People travel side-by-side across the world and do not even ask each other their name. It has always been a bad habit of mine to fill in people’s silences for them. This is harmless when it comes to strangers on planes and devastating when it comes to bedfellows. It seems every person I meet is looking for exits. Desire made me believe I could be such an exit, that people removed their clothes in the effort to escape exteriors. I was surprised to find there were shallower reasons for sex and that people who long to leave do not look for reasons to stay but simply leave.

And it makes a certain sense. Distance allows a pattern to emerge that is invisible on the ground. Suburban neighborhoods form surprising designs and lakes are artfully placed as inkspots. The lights of cities appear cast like a drop-net of stars. Looking down from above, everything is so tidy. Closeness wrecks it all. See also: intimacy issues; wax wings.

When it came to other people, I thought there would be an illuminated path. The body constellated, easy to discern. I thought that path was made of words. But there are passages that language does not enter and does not affect. Our time together is short. Everything will be abridged.

Always there is the lore of the black box. It sounds like something out of a Greek myth: the tragedy recorded, voices contained after death in an indestructible box. Black boxes are actually bright orange so that they can be easily found in the event of a plane crash. The term “black box” simply refers to any system whose production can be observed but not its inner functions. A human mind is probably the best example of a black box.

It’s been some time since I gave up my young notion of winged souls in the body. We have no wings of our own but we have an unknown engine in us. The mind is opaque and inscrutable and can conceive of its own ending. It unraveled the secret of flight but does not know itself. I find this absurd and then again, very ordinary.

When disaster strikes, the oxygen masks descend. I wonder what that air tastes like.

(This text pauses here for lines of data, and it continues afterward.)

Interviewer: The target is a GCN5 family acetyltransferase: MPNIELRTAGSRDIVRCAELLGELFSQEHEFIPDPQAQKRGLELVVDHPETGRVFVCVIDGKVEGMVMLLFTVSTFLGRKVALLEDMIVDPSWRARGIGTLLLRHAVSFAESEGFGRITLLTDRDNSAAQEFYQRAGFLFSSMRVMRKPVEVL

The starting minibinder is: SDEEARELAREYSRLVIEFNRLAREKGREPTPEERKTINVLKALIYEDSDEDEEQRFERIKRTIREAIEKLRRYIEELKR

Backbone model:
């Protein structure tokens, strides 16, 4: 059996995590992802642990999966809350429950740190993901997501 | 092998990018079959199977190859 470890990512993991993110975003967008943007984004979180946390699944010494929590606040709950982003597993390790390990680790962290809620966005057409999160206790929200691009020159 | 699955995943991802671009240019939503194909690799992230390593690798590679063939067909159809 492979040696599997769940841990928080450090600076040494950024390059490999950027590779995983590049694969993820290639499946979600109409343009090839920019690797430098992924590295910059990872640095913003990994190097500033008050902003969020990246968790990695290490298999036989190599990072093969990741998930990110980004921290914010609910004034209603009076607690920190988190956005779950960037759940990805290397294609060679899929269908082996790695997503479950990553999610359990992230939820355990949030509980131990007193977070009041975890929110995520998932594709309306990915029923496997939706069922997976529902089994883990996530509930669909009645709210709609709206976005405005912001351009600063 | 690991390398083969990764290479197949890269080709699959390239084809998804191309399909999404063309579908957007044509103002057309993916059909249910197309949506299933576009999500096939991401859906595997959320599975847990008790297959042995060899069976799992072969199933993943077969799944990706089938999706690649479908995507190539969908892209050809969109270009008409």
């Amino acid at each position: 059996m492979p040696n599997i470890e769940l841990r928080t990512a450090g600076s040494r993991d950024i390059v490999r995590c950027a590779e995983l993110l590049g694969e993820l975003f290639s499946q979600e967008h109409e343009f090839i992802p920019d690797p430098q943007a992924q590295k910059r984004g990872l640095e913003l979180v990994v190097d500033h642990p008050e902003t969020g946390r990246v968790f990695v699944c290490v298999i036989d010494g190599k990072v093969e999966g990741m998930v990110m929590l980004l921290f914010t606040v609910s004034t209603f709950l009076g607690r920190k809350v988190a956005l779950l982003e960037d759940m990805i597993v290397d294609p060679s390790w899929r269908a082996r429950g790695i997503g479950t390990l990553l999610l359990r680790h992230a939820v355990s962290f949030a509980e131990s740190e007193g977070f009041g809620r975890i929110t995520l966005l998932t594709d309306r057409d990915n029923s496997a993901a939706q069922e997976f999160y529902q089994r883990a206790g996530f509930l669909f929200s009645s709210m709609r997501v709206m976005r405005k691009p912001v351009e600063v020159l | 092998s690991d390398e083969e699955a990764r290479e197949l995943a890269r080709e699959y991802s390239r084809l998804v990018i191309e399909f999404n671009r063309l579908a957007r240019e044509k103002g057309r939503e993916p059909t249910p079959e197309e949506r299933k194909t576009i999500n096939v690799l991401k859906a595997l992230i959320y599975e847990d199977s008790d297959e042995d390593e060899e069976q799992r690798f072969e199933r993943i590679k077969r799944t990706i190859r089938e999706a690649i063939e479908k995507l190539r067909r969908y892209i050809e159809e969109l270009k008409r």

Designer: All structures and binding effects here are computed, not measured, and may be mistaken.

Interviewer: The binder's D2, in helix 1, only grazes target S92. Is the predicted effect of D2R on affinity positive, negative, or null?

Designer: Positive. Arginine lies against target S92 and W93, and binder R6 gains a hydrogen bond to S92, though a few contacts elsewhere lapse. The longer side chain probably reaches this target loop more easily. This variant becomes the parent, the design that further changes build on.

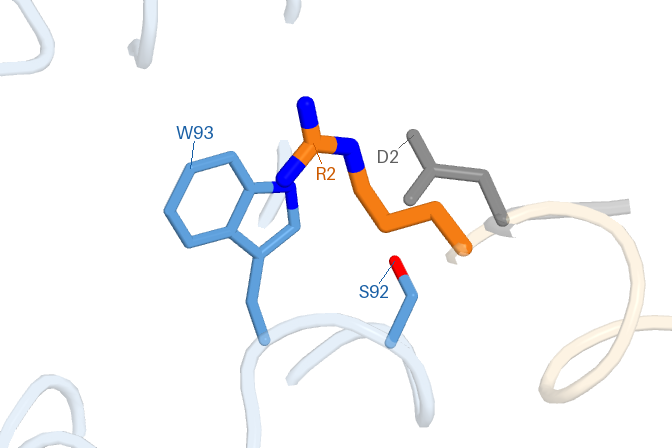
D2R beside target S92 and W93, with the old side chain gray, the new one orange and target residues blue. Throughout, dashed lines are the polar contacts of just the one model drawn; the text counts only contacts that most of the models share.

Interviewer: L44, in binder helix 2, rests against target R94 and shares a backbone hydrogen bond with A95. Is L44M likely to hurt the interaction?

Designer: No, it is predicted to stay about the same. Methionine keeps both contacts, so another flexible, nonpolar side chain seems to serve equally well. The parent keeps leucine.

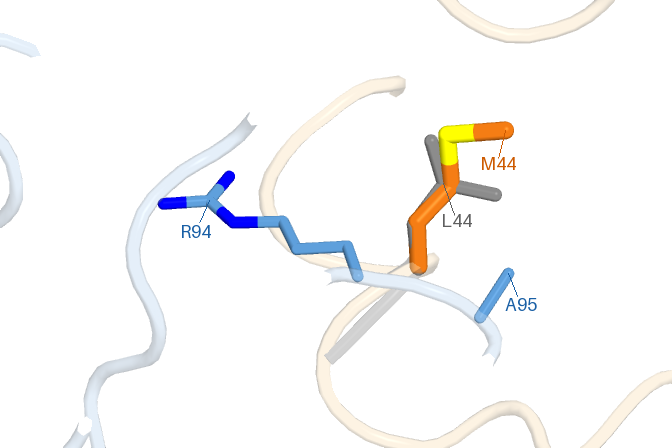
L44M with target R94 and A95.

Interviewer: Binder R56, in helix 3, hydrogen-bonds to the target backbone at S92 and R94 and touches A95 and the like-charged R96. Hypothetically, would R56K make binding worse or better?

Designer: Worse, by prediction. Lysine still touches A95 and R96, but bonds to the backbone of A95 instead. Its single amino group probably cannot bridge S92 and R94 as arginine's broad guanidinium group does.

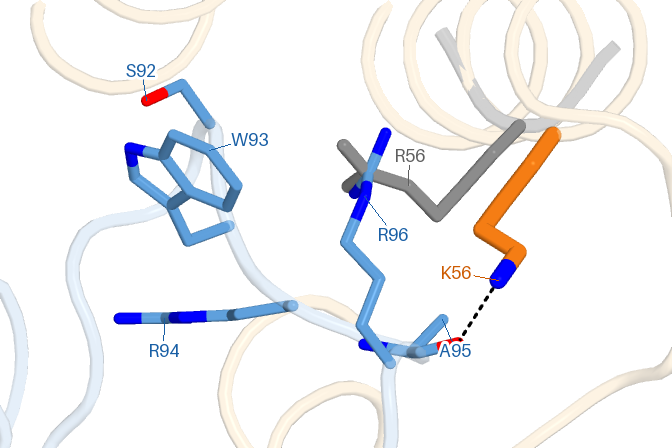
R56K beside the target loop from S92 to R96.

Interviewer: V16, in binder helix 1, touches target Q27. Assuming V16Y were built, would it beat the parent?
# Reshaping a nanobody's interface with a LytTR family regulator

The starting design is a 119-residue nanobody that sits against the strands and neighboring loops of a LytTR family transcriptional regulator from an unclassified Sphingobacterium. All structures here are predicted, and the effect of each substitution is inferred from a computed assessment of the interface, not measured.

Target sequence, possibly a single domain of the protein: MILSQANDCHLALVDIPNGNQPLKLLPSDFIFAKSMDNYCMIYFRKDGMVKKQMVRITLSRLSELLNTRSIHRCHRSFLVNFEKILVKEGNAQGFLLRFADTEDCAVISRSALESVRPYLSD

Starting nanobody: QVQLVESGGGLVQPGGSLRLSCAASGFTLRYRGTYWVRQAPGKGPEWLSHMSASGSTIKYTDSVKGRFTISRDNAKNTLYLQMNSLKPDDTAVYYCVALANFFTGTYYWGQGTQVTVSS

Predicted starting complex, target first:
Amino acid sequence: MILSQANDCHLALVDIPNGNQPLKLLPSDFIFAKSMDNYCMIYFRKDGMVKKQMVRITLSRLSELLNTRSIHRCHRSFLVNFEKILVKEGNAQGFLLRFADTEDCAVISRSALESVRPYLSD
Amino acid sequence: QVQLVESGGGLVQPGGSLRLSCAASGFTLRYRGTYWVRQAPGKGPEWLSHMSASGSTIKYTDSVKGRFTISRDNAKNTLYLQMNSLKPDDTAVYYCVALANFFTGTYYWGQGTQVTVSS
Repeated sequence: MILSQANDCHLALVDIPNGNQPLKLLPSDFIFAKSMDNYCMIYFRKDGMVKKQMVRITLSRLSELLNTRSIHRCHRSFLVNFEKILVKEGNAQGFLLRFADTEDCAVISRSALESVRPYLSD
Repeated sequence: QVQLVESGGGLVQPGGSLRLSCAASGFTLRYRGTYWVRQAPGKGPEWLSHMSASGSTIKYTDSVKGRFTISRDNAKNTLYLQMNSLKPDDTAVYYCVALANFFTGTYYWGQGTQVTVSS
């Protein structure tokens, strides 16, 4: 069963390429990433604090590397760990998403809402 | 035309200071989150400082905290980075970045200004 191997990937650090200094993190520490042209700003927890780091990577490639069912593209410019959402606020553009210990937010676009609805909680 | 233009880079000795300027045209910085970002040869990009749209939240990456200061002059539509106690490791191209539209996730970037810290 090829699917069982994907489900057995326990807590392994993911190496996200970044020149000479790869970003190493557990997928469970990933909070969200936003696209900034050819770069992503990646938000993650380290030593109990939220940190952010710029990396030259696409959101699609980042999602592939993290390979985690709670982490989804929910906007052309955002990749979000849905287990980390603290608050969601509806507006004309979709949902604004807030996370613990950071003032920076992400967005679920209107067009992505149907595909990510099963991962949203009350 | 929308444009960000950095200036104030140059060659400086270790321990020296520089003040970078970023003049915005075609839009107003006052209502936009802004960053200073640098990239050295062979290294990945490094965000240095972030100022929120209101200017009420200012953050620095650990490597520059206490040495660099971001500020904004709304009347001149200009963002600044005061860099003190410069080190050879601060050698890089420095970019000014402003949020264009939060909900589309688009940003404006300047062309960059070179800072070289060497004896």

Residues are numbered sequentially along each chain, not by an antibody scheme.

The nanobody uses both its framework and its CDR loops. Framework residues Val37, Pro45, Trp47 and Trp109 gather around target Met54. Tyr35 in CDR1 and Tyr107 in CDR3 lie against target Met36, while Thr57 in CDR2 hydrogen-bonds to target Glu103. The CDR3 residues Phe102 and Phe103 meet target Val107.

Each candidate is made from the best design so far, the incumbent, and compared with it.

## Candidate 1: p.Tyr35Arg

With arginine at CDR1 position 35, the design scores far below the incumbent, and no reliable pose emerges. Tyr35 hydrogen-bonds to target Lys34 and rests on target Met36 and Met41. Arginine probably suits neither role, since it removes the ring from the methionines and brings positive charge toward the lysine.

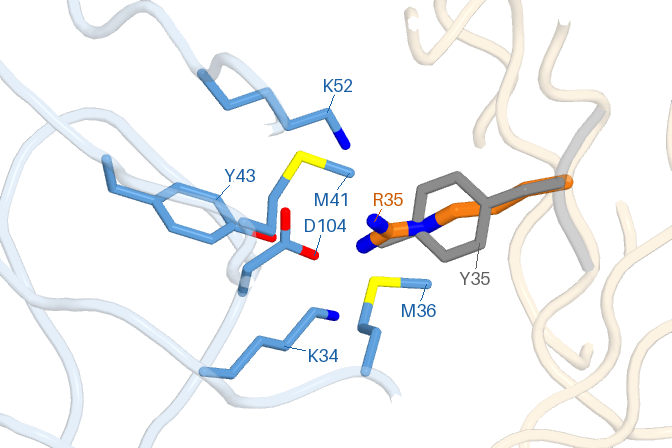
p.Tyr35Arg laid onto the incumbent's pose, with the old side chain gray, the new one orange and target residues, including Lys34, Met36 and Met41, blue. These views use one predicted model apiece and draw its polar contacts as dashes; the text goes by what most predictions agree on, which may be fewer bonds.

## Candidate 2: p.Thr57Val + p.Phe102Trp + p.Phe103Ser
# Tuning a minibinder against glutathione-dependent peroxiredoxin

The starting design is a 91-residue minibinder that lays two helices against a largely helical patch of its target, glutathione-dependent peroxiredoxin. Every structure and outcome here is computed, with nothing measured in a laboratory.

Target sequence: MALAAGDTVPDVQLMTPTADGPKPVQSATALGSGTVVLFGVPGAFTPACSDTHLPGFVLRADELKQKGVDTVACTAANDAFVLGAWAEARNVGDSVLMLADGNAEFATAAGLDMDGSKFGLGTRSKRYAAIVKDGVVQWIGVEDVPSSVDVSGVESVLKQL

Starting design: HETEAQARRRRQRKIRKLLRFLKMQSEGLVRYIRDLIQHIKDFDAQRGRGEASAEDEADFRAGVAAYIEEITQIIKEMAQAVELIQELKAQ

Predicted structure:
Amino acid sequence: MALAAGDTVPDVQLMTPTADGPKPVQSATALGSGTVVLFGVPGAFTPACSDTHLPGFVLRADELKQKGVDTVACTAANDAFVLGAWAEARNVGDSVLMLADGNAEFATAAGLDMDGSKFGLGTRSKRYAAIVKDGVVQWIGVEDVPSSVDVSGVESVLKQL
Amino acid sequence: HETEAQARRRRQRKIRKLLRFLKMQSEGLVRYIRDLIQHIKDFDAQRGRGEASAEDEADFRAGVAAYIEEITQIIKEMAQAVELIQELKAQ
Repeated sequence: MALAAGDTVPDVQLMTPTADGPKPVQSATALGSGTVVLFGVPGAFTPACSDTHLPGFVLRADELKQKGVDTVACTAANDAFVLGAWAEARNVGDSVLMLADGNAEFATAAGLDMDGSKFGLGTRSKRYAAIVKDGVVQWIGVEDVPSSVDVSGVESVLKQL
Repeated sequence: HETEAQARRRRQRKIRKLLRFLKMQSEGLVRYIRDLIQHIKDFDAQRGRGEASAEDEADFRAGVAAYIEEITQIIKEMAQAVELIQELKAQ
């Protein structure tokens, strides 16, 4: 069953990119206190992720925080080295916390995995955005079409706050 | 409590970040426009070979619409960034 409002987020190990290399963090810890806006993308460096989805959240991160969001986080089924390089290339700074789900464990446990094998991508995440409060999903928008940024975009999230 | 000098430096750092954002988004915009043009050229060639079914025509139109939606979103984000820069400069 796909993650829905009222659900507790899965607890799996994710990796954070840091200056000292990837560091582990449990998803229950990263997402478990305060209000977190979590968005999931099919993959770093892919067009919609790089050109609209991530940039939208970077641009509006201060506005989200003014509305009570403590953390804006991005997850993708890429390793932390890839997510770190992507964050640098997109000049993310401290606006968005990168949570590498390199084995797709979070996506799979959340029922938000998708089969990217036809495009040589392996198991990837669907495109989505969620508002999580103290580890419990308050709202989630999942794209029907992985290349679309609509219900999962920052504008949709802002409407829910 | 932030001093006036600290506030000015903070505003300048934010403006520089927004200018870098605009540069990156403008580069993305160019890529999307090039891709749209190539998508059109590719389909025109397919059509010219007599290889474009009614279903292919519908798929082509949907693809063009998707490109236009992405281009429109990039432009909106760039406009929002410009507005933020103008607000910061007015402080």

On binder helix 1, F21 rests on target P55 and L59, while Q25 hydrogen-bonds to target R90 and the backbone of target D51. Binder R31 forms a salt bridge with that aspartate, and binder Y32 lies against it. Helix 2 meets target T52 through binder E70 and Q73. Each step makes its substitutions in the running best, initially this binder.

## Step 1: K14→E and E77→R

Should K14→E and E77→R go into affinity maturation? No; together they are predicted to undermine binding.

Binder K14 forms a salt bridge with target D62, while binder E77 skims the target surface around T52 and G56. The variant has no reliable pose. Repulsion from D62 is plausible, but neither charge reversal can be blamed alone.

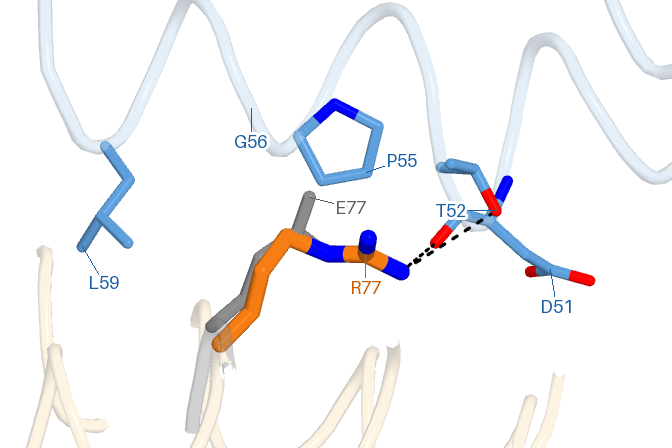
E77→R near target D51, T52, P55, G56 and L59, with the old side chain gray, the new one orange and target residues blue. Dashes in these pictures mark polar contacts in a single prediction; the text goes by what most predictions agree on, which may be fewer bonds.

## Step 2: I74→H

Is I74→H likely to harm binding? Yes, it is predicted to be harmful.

Once while sitting in a terminal a moth landed at my feet. It fluttered about on the dirty carpet and I thought vaguely of Virginia Woolf. She wrote of moments of being—a term no one could adequately explain to me, but which seemed to indicate a pulling back of the wool. Some bright instant in which, to use Woolf’s own words, “we are the thing itself.”

I watched the moth hop about. I wondered how it got in, how it might get out. What it thought of all those steel birds wheeling on the tarmac.

Animals gifted with wings do not make distinctions between moments of being and non-being. And yet I would not prefer their delicate lives.